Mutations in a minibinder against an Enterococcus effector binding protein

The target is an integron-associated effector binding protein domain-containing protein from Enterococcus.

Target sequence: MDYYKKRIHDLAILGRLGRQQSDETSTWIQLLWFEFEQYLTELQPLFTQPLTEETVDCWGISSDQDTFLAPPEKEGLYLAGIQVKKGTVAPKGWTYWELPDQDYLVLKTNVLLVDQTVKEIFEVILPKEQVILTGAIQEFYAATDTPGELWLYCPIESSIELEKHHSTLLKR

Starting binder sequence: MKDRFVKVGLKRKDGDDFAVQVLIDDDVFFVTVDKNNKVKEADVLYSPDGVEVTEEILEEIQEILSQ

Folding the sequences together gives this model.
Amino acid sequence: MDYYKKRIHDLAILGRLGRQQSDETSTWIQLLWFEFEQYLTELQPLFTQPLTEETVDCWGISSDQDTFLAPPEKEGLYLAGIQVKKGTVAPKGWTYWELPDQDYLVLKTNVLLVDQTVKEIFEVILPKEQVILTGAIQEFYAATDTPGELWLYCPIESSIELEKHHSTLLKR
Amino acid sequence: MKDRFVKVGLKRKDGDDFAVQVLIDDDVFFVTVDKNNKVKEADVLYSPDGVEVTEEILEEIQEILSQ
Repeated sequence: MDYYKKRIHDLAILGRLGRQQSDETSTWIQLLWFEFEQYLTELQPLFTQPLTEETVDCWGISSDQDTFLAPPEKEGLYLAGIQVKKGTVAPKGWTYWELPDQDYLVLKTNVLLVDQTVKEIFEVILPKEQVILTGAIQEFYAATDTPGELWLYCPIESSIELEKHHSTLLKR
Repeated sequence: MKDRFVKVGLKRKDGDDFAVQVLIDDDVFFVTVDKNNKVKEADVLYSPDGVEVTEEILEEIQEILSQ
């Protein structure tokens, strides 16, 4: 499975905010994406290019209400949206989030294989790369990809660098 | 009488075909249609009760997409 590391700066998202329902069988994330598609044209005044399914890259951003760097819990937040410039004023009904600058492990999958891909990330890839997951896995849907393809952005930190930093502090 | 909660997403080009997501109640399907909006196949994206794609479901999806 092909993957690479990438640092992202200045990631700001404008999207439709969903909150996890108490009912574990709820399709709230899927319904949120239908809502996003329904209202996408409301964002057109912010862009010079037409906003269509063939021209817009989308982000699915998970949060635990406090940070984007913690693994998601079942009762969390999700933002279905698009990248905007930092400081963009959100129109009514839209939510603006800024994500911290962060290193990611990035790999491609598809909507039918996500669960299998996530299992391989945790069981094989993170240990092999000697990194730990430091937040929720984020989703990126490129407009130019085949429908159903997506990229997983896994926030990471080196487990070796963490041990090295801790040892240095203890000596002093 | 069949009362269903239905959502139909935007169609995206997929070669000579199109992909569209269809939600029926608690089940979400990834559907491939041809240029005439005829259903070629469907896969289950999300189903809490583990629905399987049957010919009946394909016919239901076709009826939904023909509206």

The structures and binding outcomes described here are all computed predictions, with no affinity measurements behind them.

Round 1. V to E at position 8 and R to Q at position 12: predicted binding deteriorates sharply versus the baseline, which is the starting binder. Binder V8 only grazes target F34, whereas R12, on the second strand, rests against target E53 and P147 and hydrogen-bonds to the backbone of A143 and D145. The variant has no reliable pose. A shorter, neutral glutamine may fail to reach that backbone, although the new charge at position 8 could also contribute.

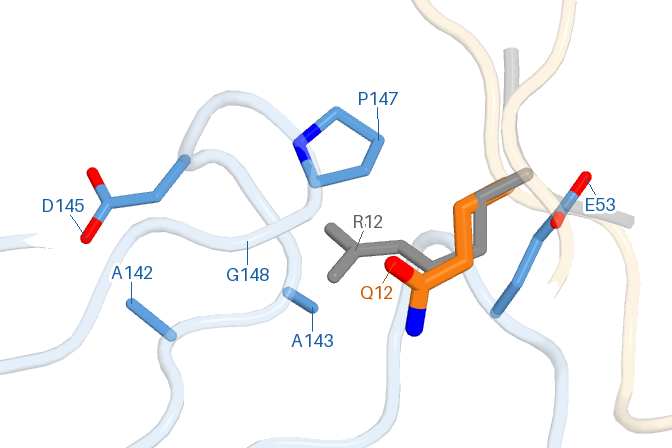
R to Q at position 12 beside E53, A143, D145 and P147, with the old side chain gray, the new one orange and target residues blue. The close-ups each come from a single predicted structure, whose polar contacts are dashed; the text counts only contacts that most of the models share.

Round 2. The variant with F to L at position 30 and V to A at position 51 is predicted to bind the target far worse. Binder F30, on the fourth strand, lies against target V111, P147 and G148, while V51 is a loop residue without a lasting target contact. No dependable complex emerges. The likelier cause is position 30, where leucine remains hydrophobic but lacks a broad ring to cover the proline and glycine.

★ ★ ★

**Problem description:** Only lines with the string "acid" belong in the answer; copy each of them from the listing.

**Answer to the problem:**
Amino acid sequence: MDYYKKRIHDLAILGRLGRQQSDETSTWIQLLWFEFEQYLTELQPLFTQPLTEETVDCWGISSDQDTFLAPPEKEGLYLAGIQVKKGTVAPKGWTYWELPDQDYLVLKTNVLLVDQTVKEIFEVILPKEQVILTGAIQEFYAATDTPGELWLYCPIESSIELEKHHSTLLKR
Amino acid sequence: MKDRFVKVGLKRKDGDDFAVQVLIDDDVFFVTVDKNNKVKEADVLYSPDGVEVTEEILEEIQEILSQ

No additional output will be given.